- To do -
In your reply, reproduce the lines from the first one below to the line containing "Here is the", inclusive, exactly as they stand.

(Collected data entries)
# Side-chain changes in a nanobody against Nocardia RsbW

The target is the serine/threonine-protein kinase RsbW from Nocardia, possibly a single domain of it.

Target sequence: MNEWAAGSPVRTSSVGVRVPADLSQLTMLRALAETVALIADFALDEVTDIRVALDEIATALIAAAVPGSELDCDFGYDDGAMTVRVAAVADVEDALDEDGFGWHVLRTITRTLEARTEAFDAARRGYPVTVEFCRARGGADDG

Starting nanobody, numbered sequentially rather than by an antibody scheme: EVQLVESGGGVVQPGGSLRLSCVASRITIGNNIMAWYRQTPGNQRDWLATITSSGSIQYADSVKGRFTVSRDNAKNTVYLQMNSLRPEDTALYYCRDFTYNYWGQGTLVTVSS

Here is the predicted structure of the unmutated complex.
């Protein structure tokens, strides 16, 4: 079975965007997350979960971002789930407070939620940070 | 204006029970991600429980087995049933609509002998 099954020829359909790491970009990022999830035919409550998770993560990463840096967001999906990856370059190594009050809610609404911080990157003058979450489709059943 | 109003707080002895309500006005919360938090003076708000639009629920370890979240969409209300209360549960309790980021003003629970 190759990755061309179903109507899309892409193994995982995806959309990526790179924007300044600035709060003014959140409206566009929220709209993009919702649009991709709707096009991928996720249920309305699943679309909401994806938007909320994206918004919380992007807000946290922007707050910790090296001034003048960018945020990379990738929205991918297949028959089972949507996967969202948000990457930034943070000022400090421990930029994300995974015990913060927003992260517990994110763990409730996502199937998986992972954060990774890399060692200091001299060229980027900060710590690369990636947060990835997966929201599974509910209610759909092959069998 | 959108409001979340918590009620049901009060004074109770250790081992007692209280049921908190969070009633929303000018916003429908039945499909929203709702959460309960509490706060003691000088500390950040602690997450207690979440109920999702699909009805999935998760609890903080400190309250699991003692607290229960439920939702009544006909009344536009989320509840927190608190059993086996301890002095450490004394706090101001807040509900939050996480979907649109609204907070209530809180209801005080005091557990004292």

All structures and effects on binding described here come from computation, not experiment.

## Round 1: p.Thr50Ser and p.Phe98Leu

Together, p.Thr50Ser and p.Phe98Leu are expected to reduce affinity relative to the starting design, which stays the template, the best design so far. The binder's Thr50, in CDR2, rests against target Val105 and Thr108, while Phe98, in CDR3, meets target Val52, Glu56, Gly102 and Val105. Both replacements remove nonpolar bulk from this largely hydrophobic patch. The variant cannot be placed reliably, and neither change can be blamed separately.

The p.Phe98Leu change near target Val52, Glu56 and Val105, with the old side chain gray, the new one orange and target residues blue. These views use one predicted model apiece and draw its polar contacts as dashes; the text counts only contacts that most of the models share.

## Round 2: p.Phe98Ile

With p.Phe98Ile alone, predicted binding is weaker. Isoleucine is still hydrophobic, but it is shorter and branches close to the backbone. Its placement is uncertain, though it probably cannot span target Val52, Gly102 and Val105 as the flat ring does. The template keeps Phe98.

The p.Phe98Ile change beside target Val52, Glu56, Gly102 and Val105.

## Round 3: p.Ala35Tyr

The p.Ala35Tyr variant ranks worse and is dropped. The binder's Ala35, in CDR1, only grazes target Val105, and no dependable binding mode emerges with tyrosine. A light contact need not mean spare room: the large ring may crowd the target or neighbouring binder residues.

- Answer for the task -
# Side-chain changes in a nanobody against Nocardia RsbW

The target is the serine/threonine-protein kinase RsbW from Nocardia, possibly a single domain of it.

Target sequence: MNEWAAGSPVRTSSVGVRVPADLSQLTMLRALAETVALIADFALDEVTDIRVALDEIATALIAAAVPGSELDCDFGYDDGAMTVRVAAVADVEDALDEDGFGWHVLRTITRTLEARTEAFDAARRGYPVTVEFCRARGGADDG

Starting nanobody, numbered sequentially rather than by an antibody scheme: EVQLVESGGGVVQPGGSLRLSCVASRITIGNNIMAWYRQTPGNQRDWLATITSSGSIQYADSVKGRFTVSRDNAKNTVYLQMNSLRPEDTALYYCRDFTYNYWGQGTLVTVSS

Here is the predicted structure of the unmutated complex.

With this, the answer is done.